Llega el séptimo mes del calendario romano y, como cada año, lo hace con un sopapo de realidad. Después de días de asueto y mar y montaña y juegos, de felicidad, al fin y al cabo, vuelve la rutina y los hombres y las mujeres regresan a la oficina, a la fábrica, a la cocina. Lo hacen en bandadas, como aves migrantes incapaces de elegir, pájaros grises que vuelan en formación hacia un mismo destino. A estos hombres y estas mujeres les siguen también sus niños, para quienes el verano ha sido apenas un suspiro y comienzan a comprender la fugacidad del tiempo. Sentados ocho horas cada día en su pupitre, miran por la ventana del colegio comenzando a preguntarse, tímidamente, por el sentido de todo esto, mientras sus profesores les regañan por no prestar atención a lo importante, la pizarra, ese rectángulo que se supone que les explica el mundo que queda ahí fuera.

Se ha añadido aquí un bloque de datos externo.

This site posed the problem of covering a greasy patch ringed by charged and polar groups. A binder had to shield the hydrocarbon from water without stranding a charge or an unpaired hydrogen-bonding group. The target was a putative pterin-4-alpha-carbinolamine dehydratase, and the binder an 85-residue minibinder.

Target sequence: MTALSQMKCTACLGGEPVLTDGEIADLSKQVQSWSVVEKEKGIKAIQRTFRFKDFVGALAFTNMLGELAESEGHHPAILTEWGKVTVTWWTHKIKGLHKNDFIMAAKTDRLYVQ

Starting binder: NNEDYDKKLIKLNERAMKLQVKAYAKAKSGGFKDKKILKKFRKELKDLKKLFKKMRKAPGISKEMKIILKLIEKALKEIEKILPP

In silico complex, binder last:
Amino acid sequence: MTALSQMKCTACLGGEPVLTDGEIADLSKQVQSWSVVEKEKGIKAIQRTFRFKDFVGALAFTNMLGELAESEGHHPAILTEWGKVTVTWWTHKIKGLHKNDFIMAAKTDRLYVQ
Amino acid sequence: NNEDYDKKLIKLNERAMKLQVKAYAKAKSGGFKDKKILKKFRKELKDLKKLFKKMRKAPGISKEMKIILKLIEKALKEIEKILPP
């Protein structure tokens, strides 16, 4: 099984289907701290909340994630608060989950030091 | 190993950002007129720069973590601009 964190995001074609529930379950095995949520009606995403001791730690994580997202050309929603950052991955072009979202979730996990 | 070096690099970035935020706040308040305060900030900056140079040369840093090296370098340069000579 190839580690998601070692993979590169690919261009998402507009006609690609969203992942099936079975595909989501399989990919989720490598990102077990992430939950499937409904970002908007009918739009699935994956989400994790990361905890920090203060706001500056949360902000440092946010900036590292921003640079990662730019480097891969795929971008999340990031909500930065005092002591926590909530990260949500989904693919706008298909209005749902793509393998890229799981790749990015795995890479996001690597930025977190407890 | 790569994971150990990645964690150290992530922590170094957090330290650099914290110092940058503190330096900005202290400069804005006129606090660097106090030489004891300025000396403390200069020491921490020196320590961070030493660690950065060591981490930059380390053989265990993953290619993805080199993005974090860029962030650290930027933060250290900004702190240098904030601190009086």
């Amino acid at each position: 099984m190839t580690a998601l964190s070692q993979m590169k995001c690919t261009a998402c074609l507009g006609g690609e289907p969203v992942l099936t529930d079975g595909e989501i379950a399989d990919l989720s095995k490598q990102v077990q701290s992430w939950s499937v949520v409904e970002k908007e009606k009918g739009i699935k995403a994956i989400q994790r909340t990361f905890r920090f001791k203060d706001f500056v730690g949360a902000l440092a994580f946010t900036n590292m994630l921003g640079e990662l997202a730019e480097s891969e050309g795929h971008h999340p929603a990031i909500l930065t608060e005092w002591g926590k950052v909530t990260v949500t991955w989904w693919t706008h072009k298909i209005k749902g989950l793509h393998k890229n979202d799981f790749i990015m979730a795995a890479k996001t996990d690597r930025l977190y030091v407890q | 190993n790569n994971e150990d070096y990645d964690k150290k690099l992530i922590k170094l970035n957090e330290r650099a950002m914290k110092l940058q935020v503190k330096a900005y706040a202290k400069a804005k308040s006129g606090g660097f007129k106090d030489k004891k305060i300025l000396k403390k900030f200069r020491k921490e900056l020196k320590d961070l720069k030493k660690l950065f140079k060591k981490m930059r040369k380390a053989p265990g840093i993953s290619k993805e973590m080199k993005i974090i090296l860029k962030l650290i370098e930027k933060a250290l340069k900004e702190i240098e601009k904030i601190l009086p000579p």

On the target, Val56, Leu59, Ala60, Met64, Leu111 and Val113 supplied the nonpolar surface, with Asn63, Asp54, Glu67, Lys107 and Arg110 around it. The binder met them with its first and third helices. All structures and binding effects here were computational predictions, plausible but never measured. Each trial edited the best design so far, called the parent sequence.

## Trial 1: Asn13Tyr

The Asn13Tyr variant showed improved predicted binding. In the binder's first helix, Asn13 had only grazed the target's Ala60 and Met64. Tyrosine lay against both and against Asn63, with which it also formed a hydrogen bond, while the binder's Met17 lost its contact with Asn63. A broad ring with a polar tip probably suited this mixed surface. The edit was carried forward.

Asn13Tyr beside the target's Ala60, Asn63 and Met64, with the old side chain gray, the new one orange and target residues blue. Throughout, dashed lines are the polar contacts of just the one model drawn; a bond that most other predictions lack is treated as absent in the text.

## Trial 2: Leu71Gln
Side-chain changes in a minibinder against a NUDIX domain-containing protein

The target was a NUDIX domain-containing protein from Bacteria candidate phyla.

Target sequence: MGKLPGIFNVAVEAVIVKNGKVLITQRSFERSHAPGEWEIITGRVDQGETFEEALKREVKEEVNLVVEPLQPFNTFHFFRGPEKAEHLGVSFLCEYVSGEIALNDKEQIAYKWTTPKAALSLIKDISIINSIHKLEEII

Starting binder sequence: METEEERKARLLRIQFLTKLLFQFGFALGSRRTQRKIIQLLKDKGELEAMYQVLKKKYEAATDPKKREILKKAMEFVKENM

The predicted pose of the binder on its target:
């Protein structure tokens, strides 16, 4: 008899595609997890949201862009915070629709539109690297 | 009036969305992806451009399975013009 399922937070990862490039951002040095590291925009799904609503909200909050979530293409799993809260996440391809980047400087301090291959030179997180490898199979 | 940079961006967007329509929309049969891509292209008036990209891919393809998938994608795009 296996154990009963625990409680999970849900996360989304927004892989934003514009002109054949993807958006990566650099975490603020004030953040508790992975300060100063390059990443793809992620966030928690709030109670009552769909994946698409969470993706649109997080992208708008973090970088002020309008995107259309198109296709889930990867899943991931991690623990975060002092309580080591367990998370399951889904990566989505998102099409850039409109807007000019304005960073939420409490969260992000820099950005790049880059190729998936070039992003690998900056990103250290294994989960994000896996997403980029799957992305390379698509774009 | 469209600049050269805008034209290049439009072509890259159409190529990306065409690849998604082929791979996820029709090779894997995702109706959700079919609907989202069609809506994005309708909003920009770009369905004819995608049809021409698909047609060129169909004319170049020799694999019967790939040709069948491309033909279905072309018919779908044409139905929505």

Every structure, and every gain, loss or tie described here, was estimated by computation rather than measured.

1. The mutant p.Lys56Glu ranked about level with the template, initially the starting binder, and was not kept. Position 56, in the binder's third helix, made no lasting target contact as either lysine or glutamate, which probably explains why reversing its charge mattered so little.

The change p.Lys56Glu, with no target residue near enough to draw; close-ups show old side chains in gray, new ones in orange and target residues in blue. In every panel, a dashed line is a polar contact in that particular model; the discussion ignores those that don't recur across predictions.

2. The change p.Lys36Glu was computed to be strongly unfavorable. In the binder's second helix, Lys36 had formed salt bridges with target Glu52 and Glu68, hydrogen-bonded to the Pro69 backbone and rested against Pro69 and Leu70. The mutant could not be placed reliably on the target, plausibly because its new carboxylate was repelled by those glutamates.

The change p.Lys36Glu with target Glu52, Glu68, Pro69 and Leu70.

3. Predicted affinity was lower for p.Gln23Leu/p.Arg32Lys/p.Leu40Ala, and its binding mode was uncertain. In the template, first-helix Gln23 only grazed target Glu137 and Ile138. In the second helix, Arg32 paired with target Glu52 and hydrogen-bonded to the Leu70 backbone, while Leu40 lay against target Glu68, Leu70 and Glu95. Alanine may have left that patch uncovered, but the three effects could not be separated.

Por las tardes, en las que el sol se retira cada jornada un poquito antes, tocan extraescolares, actividades que en teoría se inventaron para complementar las enseñanzas regladas, pero que, en la práctica de esta carrera neocapitalista en la que vivimos, son la encarnación del ansia de los progenitores por crear el trabajador ideal, una especie de Terminator para el mercado laboral. Idiomas, artes, robótica, ajedrez, cada padre y madre pone los ingredientes de la receta que cree que formará al ser perfecto que en el futuro será su hijo. Y, en medio de esta pesadilla agotadora de rutina, está el deporte: el campo de fútbol, la cancha de baloncesto, la piscina, el polideportivo.

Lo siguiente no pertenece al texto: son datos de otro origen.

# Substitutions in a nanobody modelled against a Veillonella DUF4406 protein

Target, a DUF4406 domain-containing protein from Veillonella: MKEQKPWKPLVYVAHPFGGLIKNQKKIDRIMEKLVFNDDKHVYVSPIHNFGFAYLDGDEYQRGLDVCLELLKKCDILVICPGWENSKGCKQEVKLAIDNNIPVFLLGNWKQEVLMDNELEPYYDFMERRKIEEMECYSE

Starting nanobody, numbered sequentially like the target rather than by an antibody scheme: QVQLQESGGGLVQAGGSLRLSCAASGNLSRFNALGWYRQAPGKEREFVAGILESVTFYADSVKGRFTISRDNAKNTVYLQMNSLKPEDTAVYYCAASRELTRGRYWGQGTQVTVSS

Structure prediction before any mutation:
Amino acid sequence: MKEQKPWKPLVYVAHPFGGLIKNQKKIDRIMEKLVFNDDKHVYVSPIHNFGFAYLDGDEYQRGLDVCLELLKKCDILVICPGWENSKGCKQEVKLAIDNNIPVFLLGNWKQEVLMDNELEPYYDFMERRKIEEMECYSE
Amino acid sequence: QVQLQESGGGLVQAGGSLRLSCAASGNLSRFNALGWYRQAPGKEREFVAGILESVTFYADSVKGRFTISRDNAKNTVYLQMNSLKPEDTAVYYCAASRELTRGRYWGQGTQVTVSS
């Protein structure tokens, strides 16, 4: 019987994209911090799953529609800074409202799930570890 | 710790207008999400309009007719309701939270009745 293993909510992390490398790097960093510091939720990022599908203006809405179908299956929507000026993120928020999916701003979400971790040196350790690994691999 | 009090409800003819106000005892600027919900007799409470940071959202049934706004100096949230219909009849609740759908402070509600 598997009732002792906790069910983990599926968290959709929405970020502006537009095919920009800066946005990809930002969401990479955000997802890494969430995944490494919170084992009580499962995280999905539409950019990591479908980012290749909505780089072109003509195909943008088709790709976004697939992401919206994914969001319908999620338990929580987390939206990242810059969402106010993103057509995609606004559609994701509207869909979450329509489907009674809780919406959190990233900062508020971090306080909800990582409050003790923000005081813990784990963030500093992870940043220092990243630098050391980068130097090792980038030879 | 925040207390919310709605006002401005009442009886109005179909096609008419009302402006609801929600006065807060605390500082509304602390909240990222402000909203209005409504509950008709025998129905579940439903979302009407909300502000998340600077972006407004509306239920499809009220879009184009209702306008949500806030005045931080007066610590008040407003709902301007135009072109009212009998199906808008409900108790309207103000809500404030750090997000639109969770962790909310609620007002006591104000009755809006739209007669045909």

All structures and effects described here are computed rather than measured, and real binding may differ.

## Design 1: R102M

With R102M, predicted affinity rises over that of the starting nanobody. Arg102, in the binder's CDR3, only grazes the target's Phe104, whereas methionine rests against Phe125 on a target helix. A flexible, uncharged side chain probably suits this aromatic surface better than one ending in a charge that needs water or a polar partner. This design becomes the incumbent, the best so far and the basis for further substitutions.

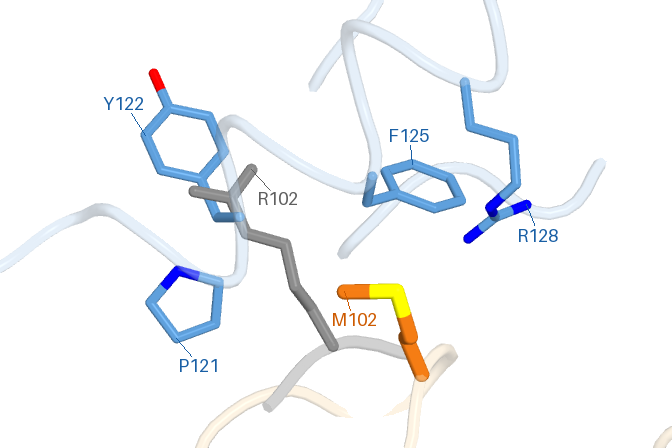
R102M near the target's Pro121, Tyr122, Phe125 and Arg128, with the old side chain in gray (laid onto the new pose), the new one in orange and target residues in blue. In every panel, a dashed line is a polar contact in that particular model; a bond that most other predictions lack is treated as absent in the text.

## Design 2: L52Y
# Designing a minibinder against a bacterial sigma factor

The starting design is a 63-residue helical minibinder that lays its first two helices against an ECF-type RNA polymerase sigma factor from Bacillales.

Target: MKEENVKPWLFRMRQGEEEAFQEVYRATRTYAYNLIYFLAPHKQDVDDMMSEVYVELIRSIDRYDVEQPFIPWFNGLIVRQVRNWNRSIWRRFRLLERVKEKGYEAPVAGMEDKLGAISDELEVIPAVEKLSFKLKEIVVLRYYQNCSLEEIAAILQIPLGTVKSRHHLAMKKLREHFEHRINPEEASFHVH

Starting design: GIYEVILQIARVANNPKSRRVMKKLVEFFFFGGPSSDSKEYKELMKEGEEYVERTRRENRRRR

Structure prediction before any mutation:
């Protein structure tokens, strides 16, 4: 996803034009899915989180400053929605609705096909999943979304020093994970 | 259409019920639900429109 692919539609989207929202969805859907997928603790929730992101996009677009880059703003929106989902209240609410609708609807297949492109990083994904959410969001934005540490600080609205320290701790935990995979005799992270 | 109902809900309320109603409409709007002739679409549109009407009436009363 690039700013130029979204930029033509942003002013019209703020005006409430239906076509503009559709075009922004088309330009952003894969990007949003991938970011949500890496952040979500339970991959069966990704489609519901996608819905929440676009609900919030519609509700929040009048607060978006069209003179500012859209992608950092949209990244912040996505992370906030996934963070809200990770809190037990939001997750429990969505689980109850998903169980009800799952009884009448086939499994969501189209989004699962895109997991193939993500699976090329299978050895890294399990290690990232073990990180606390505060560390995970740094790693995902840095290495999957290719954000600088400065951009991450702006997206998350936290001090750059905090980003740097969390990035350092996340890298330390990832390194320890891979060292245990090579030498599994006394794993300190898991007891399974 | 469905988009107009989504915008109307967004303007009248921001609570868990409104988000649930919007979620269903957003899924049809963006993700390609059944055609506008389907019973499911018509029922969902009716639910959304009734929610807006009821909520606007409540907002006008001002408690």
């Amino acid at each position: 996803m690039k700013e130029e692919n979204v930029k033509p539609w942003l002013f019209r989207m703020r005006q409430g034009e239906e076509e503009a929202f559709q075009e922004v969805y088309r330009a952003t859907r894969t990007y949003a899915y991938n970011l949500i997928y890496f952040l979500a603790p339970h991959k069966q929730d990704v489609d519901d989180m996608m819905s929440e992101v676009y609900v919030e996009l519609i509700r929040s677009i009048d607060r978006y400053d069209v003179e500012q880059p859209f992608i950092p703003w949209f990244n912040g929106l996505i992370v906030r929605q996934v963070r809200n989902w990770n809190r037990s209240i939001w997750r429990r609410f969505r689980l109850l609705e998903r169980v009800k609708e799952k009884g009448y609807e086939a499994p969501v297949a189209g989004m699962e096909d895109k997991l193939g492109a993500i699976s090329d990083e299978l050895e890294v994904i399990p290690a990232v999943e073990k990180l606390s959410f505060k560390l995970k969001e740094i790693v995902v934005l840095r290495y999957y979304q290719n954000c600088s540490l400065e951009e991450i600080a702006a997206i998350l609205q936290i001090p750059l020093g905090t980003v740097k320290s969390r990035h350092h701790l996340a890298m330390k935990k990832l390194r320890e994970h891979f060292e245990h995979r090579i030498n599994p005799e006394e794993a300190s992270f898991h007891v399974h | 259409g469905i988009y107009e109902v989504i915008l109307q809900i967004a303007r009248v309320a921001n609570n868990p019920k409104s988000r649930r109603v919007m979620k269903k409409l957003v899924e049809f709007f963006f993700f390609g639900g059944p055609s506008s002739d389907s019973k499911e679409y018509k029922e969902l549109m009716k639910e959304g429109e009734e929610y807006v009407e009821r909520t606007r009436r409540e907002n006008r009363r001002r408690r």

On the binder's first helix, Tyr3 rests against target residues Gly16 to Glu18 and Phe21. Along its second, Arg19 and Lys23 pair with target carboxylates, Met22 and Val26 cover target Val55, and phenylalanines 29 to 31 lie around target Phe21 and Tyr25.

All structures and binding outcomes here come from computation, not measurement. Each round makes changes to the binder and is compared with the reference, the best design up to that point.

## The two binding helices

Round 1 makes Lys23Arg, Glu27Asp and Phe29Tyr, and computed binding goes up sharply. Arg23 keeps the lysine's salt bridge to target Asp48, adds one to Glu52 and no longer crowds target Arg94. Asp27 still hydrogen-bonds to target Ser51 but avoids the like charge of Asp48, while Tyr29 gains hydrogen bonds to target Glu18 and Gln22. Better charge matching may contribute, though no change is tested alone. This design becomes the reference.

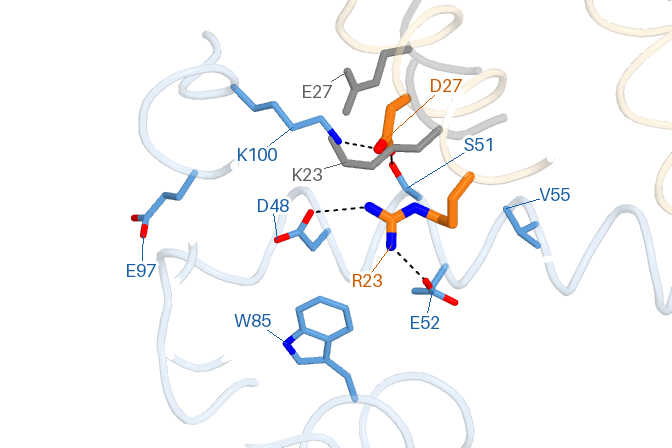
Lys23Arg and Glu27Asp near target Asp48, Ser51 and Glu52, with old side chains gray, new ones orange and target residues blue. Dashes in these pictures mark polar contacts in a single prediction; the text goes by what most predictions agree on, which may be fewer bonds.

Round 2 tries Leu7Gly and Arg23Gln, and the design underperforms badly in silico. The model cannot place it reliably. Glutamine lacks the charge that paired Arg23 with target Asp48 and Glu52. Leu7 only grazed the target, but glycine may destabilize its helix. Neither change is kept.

Cabe preguntarse si es realmente positivo para un niño, en este contexto de exigencia del día a día, jugar un deporte grupal como el fútbol. ¿Es bueno desde el punto de vista educativo entrenar dos o tres veces por semana, muchas veces de noche y bajo la lluvia y el frío, después de inglés y antes de los deberes de matemáticas y lengua? Yo creo que sí, que por supuesto, pero que depende de en qué manos esté ese niño cuando entra en el campo de juego. Parece una obviedad, sin embargo, mientras que seleccionamos el colegio y la academia de idiomas con dedicación y preocupación, en el equipo lo damos todo por hecho. En la escuela nos interesamos por el currículum educativo que tendrá nuestro hijo, quién será el profesor, cuál el método de trabajo, pero en el club de fútbol damos total libertad para que el entrenador o director deportivo de turno use a nuestros pequeños como fichas de un tablero, decida qué hacer con él y, sin más explicaciones, lo mueva de un equipo a otro, del de los buenos al de los malos o viceversa.

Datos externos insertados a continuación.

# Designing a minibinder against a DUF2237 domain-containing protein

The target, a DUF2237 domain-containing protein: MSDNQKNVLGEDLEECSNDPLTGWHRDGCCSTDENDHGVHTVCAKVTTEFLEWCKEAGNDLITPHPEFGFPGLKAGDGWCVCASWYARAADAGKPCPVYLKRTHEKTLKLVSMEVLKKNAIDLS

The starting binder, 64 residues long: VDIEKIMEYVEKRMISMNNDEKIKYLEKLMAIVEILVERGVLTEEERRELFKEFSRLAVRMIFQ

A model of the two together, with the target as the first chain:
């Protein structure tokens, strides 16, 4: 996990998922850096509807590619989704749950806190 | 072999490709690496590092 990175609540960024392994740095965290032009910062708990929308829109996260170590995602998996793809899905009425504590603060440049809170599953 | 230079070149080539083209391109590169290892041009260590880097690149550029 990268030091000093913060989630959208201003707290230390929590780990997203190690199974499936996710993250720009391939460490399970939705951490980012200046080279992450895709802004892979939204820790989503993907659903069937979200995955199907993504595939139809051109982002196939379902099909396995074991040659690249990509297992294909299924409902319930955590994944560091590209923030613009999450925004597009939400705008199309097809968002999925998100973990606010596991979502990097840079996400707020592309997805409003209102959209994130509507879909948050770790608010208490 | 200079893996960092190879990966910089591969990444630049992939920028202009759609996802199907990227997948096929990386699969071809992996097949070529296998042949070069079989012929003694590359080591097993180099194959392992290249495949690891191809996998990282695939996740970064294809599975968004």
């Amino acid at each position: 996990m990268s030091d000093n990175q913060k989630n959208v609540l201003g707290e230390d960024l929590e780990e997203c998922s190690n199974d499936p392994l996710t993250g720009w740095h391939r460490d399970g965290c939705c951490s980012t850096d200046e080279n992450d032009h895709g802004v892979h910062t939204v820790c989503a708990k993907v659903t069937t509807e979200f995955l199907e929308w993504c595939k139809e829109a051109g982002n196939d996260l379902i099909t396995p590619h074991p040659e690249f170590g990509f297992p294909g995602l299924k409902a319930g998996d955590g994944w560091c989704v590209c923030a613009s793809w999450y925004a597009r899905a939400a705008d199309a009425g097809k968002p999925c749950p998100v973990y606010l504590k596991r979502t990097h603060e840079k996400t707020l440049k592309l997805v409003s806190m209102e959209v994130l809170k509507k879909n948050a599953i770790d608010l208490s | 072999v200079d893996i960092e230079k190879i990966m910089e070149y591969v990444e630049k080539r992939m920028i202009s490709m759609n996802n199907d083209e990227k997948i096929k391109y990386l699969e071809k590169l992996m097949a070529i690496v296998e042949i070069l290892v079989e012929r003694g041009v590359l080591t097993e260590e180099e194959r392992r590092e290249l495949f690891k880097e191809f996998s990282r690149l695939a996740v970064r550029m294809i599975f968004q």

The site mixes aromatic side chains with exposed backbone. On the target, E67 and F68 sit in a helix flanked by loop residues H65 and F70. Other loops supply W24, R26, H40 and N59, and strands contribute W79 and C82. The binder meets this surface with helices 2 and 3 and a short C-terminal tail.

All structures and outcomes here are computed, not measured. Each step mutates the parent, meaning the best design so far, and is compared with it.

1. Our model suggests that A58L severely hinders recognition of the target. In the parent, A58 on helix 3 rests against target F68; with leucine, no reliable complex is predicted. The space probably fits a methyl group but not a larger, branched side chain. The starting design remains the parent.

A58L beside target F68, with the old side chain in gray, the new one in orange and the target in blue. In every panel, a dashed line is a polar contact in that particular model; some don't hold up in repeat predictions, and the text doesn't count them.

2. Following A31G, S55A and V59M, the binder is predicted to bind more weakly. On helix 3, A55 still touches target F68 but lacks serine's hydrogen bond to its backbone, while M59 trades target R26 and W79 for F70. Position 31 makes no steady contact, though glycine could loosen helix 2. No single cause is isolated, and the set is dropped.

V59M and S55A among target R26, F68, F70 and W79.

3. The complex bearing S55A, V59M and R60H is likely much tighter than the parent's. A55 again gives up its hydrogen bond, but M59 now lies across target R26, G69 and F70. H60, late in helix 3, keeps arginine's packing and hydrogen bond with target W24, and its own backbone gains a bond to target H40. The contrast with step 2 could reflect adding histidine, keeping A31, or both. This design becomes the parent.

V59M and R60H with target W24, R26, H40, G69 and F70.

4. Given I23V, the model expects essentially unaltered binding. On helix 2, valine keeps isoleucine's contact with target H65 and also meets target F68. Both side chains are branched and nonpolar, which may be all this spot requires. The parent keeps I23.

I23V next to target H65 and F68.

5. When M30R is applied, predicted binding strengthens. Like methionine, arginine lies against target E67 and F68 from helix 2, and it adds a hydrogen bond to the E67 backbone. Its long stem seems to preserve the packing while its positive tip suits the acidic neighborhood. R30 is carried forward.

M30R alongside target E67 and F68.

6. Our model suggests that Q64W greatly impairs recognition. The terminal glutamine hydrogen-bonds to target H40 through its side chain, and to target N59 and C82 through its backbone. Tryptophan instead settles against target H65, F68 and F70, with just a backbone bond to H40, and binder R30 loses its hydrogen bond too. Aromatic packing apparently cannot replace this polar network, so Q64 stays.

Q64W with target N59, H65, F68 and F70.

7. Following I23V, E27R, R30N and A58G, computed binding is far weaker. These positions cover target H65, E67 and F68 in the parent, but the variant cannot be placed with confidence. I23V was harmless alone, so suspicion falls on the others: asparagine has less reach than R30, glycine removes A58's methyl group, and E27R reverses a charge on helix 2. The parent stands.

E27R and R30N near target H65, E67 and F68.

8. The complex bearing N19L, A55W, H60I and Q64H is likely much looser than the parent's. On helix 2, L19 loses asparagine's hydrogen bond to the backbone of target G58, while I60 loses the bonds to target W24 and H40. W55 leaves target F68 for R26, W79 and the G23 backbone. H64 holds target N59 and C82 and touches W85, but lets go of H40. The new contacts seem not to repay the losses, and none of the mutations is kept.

Llámenme idealista, pero yo soy de los que creen que el campo de entrenamiento ha de ser para los niños un refugio, un paréntesis de la realidad que queda fuera, un lugar del que salir reforzados para el día a día y no al contrario, nunca un espacio que les dañe. Dicho de otro modo: ha de ser un juego, algo que les divierta y les permita pensar en otra cosa que no sean las obligaciones, sus padres y los profesores. Nunca, bajo ningún concepto, un lugar en el que recibir más presión de la que ya acarrean en su vida, en el que se les transmita que no dan la talla o, no sé qué es peor, se les exija como si fueran adultos.

Estas semanas he conocido varios casos de niños que han dejado de jugar porque se les ha hecho ver que son malos y otros tantos de pequeños que no quieren volver a vestirse de corto porque se les ha exigido demasiado en la cancha. Siendo el fútbol su pasión, lo que más les gusta, estos pequeños han terminado por echarse a un lado. Cada uno de esos niños encarna un fracaso: el de los clubes que no entienden que tratan con niños, el de los padres que han permitido que alguien rompa en pedazos el sueño de sus hijos, el de un fútbol que ha dejado a ojos de estos pequeños de ser un juego.